The Natural Design Perspective is an approach to psychology and biology that (among other things) holds that concepts such as "motivation", "emotion", "development", "adaptation" refer to objectively observable patterns, rather than hidden causes. It was developed by Nicholas S. Thompson (Professor Emeritus of Ethology and Psychology, Clark University), and has its roots in philosophical behaviorism and the new realism.

Natural Design may also refer to an holistic approach to Design called for by Prof David W. Orr (Professor of Environmental Studies and Politics, Oberlin College USA) and developed for research practice by Prof Seaton Baxter (Emeritus Professor for the Study of Natural Design, Duncan of Jordanstone College of Art and Design, University of Dundee).

==History==

Darwin intended natural selection to explain the presence of design in nature. However, the term "design" has been out of favor since the watchmaker analogy attacks from William Paley. Thompson believes that is a mistake, because without the concept of design, it is easy for evolutionary theory to become a tautology.

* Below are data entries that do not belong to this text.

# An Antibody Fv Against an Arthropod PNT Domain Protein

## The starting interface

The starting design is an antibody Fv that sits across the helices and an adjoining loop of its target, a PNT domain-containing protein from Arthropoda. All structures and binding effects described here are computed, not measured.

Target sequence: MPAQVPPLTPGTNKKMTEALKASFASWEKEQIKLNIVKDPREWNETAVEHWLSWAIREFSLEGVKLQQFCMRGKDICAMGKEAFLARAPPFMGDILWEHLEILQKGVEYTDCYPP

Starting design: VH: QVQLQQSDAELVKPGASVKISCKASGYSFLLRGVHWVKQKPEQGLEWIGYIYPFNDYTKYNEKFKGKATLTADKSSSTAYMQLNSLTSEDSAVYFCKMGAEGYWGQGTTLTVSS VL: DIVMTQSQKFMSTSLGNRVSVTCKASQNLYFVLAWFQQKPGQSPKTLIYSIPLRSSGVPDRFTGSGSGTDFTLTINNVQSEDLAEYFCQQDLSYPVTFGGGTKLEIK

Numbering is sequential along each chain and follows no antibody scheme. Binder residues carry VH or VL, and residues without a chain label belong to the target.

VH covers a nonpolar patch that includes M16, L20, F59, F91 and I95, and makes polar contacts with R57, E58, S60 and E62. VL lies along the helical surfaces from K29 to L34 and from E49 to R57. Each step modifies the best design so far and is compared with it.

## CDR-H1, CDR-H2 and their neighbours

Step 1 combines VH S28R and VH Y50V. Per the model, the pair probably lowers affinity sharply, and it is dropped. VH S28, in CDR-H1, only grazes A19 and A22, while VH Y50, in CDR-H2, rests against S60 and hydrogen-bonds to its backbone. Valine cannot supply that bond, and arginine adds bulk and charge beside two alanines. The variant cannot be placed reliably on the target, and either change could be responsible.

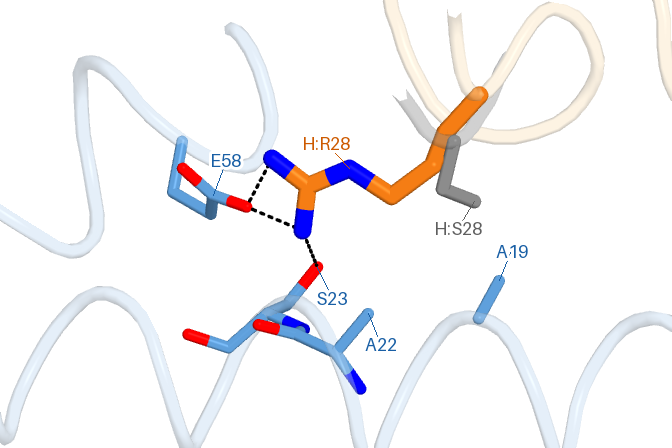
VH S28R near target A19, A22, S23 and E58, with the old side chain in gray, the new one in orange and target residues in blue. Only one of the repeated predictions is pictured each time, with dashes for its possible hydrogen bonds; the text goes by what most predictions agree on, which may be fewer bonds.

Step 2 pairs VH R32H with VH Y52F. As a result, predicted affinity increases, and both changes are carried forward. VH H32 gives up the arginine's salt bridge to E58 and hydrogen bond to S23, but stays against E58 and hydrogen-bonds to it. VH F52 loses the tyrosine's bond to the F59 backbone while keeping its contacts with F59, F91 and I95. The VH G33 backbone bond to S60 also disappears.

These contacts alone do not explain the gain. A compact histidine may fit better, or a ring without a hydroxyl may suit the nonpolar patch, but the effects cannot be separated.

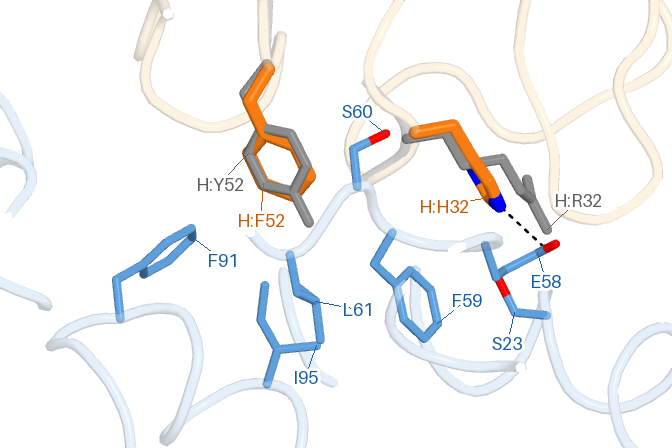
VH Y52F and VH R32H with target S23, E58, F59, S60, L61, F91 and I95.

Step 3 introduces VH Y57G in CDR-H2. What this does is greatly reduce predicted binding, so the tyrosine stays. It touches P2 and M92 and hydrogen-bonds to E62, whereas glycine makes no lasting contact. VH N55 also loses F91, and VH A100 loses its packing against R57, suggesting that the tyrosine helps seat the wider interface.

Natural design is design-without-a-designer, in the same sense that natural selection is selection-without-a-selector. Design is a term we use to refer to a matching of form and function, and we can recognize the presence of design independently of the cause of that design:

- A kitchen can become well designed for efficient food preparation due to the actions of a home designer.
- The hand of a blacksmith can becomes well designed for blacksmithing due to processes of muscle growth and callousing.
- The beaks of finches on the Galapagos became well designed to access different types of food through the process of natural selection.

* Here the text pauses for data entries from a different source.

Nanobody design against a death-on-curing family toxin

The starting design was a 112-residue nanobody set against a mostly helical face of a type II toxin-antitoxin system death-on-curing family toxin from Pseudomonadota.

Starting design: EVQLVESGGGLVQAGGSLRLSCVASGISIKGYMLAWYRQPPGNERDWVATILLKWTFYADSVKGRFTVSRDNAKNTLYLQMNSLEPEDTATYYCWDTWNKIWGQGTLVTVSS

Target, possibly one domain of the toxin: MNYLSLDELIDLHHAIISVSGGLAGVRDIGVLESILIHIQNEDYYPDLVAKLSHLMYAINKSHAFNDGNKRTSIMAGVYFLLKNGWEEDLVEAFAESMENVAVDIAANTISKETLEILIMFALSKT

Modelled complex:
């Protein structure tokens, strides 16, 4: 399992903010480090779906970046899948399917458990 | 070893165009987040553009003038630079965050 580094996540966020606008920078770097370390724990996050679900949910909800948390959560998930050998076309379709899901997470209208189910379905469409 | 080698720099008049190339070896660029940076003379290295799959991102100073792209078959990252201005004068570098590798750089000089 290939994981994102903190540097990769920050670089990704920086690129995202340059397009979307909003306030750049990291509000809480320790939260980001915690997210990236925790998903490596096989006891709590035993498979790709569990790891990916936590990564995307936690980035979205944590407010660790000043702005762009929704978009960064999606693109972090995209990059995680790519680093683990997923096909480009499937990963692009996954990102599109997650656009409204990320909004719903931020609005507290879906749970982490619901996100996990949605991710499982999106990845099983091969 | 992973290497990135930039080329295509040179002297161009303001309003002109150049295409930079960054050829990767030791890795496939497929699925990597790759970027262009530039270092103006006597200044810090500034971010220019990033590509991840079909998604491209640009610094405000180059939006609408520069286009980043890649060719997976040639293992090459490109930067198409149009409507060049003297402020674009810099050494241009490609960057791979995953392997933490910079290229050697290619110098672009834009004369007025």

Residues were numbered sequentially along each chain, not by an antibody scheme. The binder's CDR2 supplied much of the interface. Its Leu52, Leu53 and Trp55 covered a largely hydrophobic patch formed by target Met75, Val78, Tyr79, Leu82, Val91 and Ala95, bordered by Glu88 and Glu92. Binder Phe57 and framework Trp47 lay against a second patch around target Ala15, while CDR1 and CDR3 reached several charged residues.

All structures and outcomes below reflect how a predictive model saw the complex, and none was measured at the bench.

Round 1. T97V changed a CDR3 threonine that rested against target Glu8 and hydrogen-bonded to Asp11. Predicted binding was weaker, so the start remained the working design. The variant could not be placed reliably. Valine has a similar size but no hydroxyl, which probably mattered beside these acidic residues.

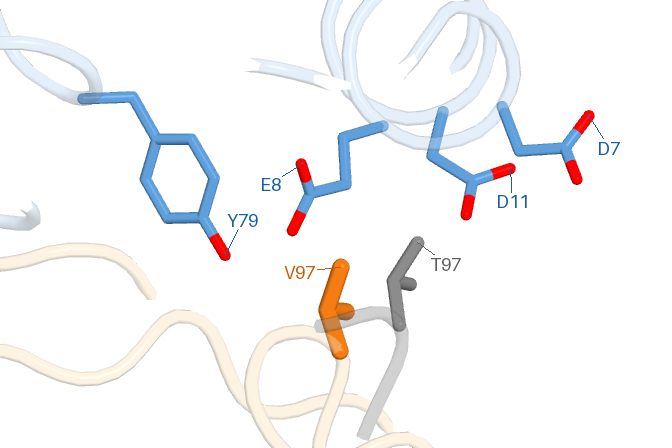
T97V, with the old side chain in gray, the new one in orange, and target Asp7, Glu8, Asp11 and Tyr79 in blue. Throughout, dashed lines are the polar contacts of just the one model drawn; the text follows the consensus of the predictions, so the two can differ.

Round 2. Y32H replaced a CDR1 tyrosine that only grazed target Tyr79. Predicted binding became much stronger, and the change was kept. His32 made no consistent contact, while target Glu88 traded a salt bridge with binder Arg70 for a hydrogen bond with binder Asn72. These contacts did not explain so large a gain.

In all those cases, one can identify the matching of form to function, and then look for the processes that explains the presence of that matching.

The field of ethology demonstrated, through decades of experimentation, the same principles that apply to the natural design of physical structures (such as beaks and bones) can apply equally to the design of behavior.

==Studying of behavior==

Darwinism, psychologist who studies in behavior, stated two consequences of studying behavior.

1. Conceptual consequence of breaking the mind and design. The presence of design was no longer evidence of an intending mind if Darwinism was correct. Therefore, design could exist by itself.
2. Break down of the dualism and the partition that hitherto had existed between psychology and biology. Each discipline now could explain the preferred domain of the other such as instinct and natural selection can be used to human behavior and intentions are able to explain animal behavior.

These two results provided two competing systems for study of behavior and evolved into ethology and further evolved into comparative psychology.